Task prompt =
Please retype the data in full and exactly; the pictures are not part of the copy.

:: Information provided ::

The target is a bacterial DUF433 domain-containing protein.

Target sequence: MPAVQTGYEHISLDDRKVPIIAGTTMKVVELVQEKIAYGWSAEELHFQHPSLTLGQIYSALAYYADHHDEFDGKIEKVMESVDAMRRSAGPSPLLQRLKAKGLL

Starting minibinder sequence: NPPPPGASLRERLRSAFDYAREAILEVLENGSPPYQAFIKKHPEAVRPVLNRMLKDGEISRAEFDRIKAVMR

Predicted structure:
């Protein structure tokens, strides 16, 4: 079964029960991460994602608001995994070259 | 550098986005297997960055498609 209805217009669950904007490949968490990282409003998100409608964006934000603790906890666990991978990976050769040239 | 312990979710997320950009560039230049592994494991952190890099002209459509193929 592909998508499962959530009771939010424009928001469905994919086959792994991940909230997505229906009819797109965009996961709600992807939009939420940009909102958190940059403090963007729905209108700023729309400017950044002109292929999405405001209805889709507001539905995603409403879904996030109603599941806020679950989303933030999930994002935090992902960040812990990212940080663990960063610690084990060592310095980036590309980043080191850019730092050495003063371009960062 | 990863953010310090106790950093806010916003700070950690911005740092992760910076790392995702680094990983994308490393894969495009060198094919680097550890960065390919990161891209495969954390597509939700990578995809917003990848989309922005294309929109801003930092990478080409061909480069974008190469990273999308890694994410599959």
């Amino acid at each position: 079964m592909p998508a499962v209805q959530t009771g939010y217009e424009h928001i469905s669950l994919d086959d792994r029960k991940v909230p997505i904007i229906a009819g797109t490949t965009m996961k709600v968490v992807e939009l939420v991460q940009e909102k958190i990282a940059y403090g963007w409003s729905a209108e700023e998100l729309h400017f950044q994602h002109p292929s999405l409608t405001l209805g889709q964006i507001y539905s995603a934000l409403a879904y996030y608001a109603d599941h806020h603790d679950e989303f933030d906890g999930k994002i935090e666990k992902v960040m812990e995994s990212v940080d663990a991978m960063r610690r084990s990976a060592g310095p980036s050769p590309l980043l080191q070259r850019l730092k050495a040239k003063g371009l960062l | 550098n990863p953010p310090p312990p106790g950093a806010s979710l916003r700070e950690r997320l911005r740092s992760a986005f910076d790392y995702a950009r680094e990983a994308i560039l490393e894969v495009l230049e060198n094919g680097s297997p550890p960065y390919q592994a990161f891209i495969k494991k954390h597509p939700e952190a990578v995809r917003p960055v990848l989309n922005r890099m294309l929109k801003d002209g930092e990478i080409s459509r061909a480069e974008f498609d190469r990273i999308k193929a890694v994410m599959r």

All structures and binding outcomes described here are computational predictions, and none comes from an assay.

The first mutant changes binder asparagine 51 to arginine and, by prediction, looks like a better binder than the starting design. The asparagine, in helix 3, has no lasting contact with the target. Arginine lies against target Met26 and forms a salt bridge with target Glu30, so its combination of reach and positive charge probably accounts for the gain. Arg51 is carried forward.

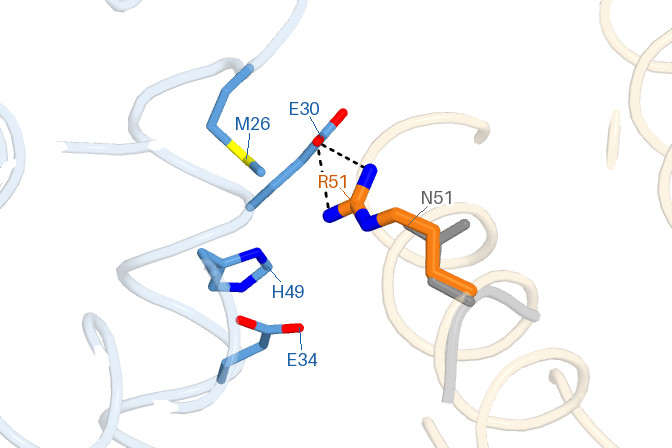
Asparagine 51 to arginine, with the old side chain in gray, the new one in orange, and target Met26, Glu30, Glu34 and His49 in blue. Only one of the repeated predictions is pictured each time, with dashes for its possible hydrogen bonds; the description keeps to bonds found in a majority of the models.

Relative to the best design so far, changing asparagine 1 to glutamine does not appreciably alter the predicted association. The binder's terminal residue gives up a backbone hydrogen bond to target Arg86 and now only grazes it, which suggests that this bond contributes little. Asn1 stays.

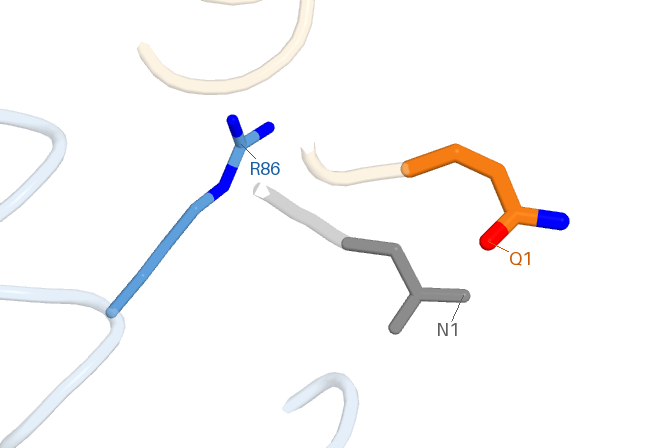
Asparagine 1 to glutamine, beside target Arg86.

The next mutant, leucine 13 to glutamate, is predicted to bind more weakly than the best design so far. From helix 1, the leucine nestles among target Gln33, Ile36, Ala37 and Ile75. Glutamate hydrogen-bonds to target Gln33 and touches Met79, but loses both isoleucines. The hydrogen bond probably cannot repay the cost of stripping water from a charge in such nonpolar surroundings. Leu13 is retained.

:::

Your solution =
The target is a bacterial DUF433 domain-containing protein.

Target sequence: MPAVQTGYEHISLDDRKVPIIAGTTMKVVELVQEKIAYGWSAEELHFQHPSLTLGQIYSALAYYADHHDEFDGKIEKVMESVDAMRRSAGPSPLLQRLKAKGLL

Starting minibinder sequence: NPPPPGASLRERLRSAFDYAREAILEVLENGSPPYQAFIKKHPEAVRPVLNRMLKDGEISRAEFDRIKAVMR

Predicted structure:
């Protein structure tokens, strides 16, 4: 079964029960991460994602608001995994070259 | 550098986005297997960055498609 209805217009669950904007490949968490990282409003998100409608964006934000603790906890666990991978990976050769040239 | 312990979710997320950009560039230049592994494991952190890099002209459509193929 592909998508499962959530009771939010424009928001469905994919086959792994991940909230997505229906009819797109965009996961709600992807939009939420940009909102958190940059403090963007729905209108700023729309400017950044002109292929999405405001209805889709507001539905995603409403879904996030109603599941806020679950989303933030999930994002935090992902960040812990990212940080663990960063610690084990060592310095980036590309980043080191850019730092050495003063371009960062 | 990863953010310090106790950093806010916003700070950690911005740092992760910076790392995702680094990983994308490393894969495009060198094919680097550890960065390919990161891209495969954390597509939700990578995809917003990848989309922005294309929109801003930092990478080409061909480069974008190469990273999308890694994410599959």
């Amino acid at each position: 079964m592909p998508a499962v209805q959530t009771g939010y217009e424009h928001i469905s669950l994919d086959d792994r029960k991940v909230p997505i904007i229906a009819g797109t490949t965009m996961k709600v968490v992807e939009l939420v991460q940009e909102k958190i990282a940059y403090g963007w409003s729905a209108e700023e998100l729309h400017f950044q994602h002109p292929s999405l409608t405001l209805g889709q964006i507001y539905s995603a934000l409403a879904y996030y608001a109603d599941h806020h603790d679950e989303f933030d906890g999930k994002i935090e666990k992902v960040m812990e995994s990212v940080d663990a991978m960063r610690r084990s990976a060592g310095p980036s050769p590309l980043l080191q070259r850019l730092k050495a040239k003063g371009l960062l | 550098n990863p953010p310090p312990p106790g950093a806010s979710l916003r700070e950690r997320l911005r740092s992760a986005f910076d790392y995702a950009r680094e990983a994308i560039l490393e894969v495009l230049e060198n094919g680097s297997p550890p960065y390919q592994a990161f891209i495969k494991k954390h597509p939700e952190a990578v995809r917003p960055v990848l989309n922005r890099m294309l929109k801003d002209g930092e990478i080409s459509r061909a480069e974008f498609d190469r990273i999308k193929a890694v994410m599959r």

All structures and binding outcomes described here are computational predictions, and none comes from an assay.

The first mutant changes binder asparagine 51 to arginine and, by prediction, looks like a better binder than the starting design. The asparagine, in helix 3, has no lasting contact with the target. Arginine lies against target Met26 and forms a salt bridge with target Glu30, so its combination of reach and positive charge probably accounts for the gain. Arg51 is carried forward.

Asparagine 51 to arginine, with the old side chain in gray, the new one in orange, and target Met26, Glu30, Glu34 and His49 in blue. Only one of the repeated predictions is pictured each time, with dashes for its possible hydrogen bonds; the description keeps to bonds found in a majority of the models.

Relative to the best design so far, changing asparagine 1 to glutamine does not appreciably alter the predicted association. The binder's terminal residue gives up a backbone hydrogen bond to target Arg86 and now only grazes it, which suggests that this bond contributes little. Asn1 stays.

Asparagine 1 to glutamine, beside target Arg86.

The next mutant, leucine 13 to glutamate, is predicted to bind more weakly than the best design so far. From helix 1, the leucine nestles among target Gln33, Ile36, Ala37 and Ile75. Glutamate hydrogen-bonds to target Gln33 and touches Met79, but loses both isoleucines. The hydrogen bond probably cannot repay the cost of stripping water from a charge in such nonpolar surroundings. Leu13 is retained.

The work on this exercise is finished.